1. In this case a reference has been made to this Court under Section 374, Criminal P.C., for confirmation of the sentence of death passed on Gajendra Mohan Kar who was convicted of murder by the learned Sessions Judge of Pabna and Bogra on 26th November 1942. It is not necessary to refer in detail either to the facts alleged by the prosecution and the defence or to most of the material evidence adduced in the Court g below having regard to the fact that we are of opinion that the appellant was seriously prejudiced on account of the improper admission against him of certain evidence under the provisions of Section 33, Evidence Act. It appears that the investigating officer Md. Abdul Rahman was examined before the committing Magistrate on 4th September 1942. On 23rd November 1942, a medical officer of the Srinagar Charitable Dispensary signed a certificate to the effect that the Sub-Inspector had been under his treatment for malaria and other complications since 17th November 1942. He further stated that this officer was then too weak to move about and that it was advisable to let him rest for at least another week in order that he might recover completely. This medical certificate appears to have been placed before the learned Sessions Judge on 25th November 1942 and without taking any further evidence with regard to the matter, the learned Judge admitted the deposition of the investigating officer in evidence under the provisions of Section 33, Evidence Act.

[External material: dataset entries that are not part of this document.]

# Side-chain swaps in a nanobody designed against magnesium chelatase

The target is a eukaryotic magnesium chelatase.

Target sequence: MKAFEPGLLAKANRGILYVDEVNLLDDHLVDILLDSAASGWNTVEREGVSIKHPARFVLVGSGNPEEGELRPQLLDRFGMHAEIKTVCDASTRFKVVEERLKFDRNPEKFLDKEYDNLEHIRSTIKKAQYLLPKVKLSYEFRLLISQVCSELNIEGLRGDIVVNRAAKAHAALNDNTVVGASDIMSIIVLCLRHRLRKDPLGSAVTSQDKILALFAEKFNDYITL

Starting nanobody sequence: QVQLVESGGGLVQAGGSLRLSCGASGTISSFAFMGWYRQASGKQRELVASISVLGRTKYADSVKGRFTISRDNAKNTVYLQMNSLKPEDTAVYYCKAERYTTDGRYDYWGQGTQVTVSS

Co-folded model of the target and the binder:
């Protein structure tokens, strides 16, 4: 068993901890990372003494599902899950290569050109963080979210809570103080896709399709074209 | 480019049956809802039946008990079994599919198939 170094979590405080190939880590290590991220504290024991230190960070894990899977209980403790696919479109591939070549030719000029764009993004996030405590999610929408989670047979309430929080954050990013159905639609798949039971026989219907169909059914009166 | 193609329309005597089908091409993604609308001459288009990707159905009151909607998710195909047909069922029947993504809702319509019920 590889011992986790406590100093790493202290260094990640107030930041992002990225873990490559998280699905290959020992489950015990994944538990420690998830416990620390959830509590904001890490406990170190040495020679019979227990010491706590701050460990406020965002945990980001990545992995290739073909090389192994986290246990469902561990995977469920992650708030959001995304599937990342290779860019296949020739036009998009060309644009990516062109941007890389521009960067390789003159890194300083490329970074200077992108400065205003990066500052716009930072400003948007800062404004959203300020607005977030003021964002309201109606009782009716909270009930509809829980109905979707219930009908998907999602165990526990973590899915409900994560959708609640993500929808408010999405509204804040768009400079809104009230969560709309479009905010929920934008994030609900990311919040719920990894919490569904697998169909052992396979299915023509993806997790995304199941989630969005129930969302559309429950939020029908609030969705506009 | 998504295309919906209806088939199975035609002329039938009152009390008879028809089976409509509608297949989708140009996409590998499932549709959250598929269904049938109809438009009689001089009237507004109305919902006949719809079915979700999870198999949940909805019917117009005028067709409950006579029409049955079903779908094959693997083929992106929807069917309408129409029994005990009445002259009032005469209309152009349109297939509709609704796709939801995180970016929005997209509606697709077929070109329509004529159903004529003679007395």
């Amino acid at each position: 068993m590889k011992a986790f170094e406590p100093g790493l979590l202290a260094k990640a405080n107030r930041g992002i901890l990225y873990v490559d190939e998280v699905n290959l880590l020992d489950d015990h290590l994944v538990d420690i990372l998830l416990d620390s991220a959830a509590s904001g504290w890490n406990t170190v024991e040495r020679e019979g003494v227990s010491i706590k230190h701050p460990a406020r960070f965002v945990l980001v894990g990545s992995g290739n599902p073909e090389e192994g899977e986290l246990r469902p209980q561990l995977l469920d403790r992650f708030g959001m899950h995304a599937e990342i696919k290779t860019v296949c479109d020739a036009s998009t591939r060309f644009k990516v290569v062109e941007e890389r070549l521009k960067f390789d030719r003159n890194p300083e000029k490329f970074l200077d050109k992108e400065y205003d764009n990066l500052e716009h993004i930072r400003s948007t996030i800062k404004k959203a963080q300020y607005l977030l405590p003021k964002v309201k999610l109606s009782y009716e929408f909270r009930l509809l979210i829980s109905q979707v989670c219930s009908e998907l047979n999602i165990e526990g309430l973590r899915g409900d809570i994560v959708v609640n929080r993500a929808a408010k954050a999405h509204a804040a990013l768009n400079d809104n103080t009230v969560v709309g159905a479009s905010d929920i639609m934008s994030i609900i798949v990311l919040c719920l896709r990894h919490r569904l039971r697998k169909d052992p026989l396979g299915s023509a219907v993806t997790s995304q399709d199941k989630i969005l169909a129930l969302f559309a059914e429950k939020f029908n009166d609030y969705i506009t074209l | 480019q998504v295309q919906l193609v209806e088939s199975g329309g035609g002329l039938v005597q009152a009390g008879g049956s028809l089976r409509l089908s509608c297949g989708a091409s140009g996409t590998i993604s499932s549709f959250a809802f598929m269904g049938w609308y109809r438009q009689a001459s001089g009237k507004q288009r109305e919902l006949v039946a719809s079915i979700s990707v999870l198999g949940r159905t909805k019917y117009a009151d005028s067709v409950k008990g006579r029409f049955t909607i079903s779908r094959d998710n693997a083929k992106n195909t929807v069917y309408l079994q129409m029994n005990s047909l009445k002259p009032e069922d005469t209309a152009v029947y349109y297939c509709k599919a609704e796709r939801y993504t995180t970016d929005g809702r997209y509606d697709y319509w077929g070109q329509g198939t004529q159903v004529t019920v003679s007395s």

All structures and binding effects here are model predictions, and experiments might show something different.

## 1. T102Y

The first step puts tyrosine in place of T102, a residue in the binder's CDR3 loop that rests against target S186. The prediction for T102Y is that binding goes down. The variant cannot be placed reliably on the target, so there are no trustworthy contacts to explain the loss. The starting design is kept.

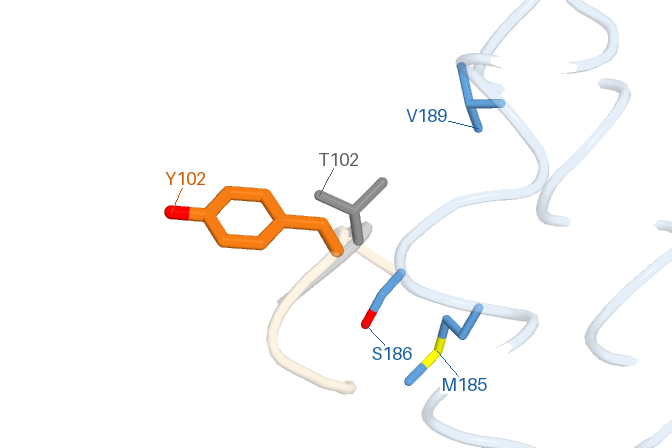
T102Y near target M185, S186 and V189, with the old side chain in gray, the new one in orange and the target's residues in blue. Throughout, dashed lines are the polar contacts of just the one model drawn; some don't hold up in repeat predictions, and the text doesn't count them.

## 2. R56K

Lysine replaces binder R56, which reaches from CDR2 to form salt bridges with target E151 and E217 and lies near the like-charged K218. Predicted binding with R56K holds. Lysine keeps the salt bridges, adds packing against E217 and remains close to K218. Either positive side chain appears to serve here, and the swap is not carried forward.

2. The circumstances in which evidence becomes relevant under Section 33, Evidence Act, have been set forth in the section itself. They are as follows : (1) when the witness is dead or (2) cannot be found or (3) is incapable of giving evidence or (4) is kept out of the way by the adverse party or (5) if his presence cannot be obtained without an amount of delay or expense which under the circumstances of the case the Court considers unreasonable. Of these, the only two conditions which could have had any possible application in this case were the third and the last. It is argued by the learned Deputy Legal Remembrancer that the medical certificate indicates that Md. Abdul Rahman was incapable of giving evidence on 25th November 1942. In our view, however, such an inference cannot possibly be drawn from the terms of the certificate. In fact, the certificate indicates that, although Md. Abdul Rahman was capable of giving evidence at the time when the certificate was given, the medical officer did not think it was advisable that he should do so. It, therefore, follows that the learned Judge should have considered whether the last condition mentioned in the section should be applied. In other words, he should have come to a finding whether it was unreasonable in the circumstances on account of the delay or expense which might be involved to postpone the trial in order that the investigating officer might be examined. This aspect of the matter does not appear to have been considered by the learned Judge at all and, in view of what is stated in the certificate, it is rather difficult to understand why the trial could not have been adjourned for about a week in order that the evidence of such an important witness might be taken. The law with regard to this matter has been concisely 3tated in Woodroffe and Ameer Ali's Law of Evidence, Edn. 9, page 365 as follows:
When the evidence of an absent witness is admitted under this section the grounds for its admission should be stated fully and clearly, to enable the High Court to judge of the propriety of its admission. Assuming that there are reasons why the Court thinks fit to dispense with the personal attendance of a witness, and circumstances are disclosed showing that his presence could not be obtained without an unreasonable amount of expense and delay, the evidence to supply such reason and to prove such circumstances should be formally and regularly taken and recorded.
3. The same view appears to have been adopted by the Madras High Court in Jalladeen Marakayar v. Vijayaswami ('16) 3 A.I.R. 1916 Mad. 631. In our opinion the law on this point has been correctly stated by the learned commentators and we must hold that owing to the important nature of the evidence which has been improperly admitted in this case, we have no option but to order a retrial. The conviction and the sentence passed on the appellant will, therefore, be set aside and it is directed that he be retried according to law.